Meatballs, a mainstay of Swedish diets, fit the bill.
“We were hooked on that one,” he said. “Even if it’s not really a Swedish innovation, meatballs exist in every culture you come to.”
Meatballs were also efficient to freeze, transport and quickly prepare at Ikea’s kitchens.
Although in Sweden “there are as many recipes of meatballs as there are people eating them,” Ikea needed to land on one recipe since it was outsourcing production. Making them in-house would have been too complicated for the volumes Ikea needed.
Ikea’s chef came up with a recipe that was two-thirds beef and one-third pork, but Kamprad, the founder, wanted the meatball to be primarily from pigs.
“We won that battle because it was easier to export meatballs containing a majority of beef than pig,” Hullberg said.
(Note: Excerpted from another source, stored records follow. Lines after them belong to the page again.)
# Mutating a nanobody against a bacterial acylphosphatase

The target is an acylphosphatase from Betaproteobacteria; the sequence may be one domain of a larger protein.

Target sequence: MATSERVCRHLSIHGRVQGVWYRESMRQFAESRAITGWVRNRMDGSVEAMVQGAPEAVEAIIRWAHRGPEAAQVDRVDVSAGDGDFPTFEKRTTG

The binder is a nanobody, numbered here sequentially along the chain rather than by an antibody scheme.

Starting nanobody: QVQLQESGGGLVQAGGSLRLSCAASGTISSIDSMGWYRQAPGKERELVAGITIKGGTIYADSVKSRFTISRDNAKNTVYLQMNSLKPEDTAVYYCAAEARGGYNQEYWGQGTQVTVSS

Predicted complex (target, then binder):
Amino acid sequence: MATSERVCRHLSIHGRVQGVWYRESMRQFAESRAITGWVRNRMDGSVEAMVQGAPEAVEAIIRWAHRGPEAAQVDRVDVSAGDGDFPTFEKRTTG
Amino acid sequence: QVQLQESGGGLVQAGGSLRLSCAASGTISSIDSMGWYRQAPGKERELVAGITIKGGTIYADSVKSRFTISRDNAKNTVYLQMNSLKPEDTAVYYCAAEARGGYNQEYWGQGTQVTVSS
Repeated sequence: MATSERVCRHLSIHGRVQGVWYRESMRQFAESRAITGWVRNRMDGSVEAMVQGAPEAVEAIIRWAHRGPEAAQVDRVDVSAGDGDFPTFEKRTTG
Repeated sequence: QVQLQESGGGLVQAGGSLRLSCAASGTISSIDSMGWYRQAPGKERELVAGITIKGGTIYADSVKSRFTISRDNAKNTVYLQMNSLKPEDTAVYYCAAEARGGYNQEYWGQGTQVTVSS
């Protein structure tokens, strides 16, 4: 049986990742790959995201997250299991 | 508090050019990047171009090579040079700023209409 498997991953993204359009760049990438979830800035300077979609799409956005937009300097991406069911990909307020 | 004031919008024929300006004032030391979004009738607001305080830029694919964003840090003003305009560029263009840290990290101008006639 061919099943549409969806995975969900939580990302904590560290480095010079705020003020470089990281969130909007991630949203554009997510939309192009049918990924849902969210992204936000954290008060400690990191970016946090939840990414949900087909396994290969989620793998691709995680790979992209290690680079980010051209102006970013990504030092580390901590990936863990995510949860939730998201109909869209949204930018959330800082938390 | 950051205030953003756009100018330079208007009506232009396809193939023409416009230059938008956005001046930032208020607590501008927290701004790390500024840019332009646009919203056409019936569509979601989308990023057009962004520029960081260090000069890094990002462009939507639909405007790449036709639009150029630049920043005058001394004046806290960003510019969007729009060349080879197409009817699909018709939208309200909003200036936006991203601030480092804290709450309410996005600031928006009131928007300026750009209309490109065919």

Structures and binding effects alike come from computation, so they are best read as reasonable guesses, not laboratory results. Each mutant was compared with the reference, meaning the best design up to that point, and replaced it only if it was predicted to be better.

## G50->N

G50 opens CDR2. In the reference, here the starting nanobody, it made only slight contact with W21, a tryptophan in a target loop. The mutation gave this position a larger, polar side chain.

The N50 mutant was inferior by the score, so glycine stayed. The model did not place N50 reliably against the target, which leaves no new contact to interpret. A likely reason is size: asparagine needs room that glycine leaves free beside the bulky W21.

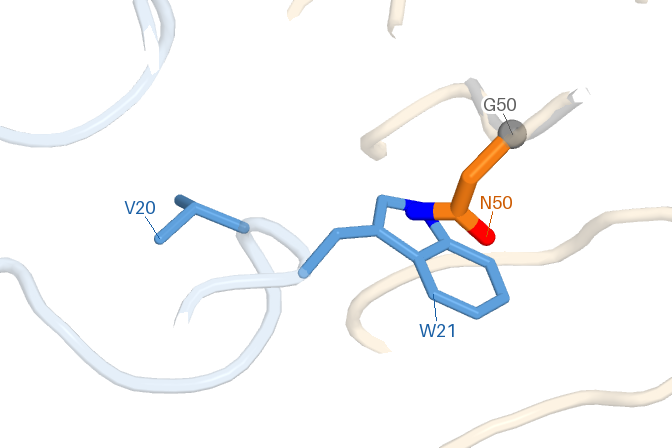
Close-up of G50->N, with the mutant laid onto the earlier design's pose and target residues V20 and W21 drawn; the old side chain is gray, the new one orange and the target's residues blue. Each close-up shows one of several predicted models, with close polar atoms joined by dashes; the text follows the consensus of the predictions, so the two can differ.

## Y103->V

In addition to meatballs, the new menu also featured Swedish staples such as salmon and roast beef, and smaller plates like salads and sandwiches.
Hullberg, 71, left Ikea in 1992. But he still shops there and stops by the restaurant to check out his brainchild.
‘Iconic for IKEA’
Today, Ikea has several meatballs — the original one, chicken, salmon, vegetarian and a newer plant-based meatball. They’re served with mashed potatoes, cream sauce, lingonberry jam and vegetables. Ikea also sells frozen meatballs customers can take home.
The meatballs survived a damaging recall in 2013 after traces of horse meat were found in a batch in Europe. During the Covid-19 pandemic, Ikea shut down its restaurants and released the recipe for customers to cook them at home.
The cafeterias where meatballs are typically served are located near the middle of the store — not too close to the entrance or the exit.
There’s a strategy involved here, according Alison Jing Xu, an associate professor of marketing at the University of Minnesota’s Carlson School of Management who studies consumer behavior and the impact hunger has on purchasing decisions.
Ikea doesn’t want to feed you right away, instead preferring that you work up an appetite while you shop and then visit the restaurant to take a break, Xu said.
When you’re hungry, your mind is focused on acquiring food. This can spill over into acquiring other products, she said. Xu’s research has found that hungry mall shoppers spent 64% more money than shoppers who were already full.
When Tiare Sol, an Ikea shopper in Sacramento, California, and her family visit the store, “almost everyone ends up ordering the meatballs.”
“They’re delicious,” she said. “They have a plant-based one which is nice because I’ve been trying to cut down on eating meat and dairy.”
For Sol, eating Swedish meatballs at Ikea is part of the experience: “The meatballs are kind of iconic for Ikea. It’s just what you do.”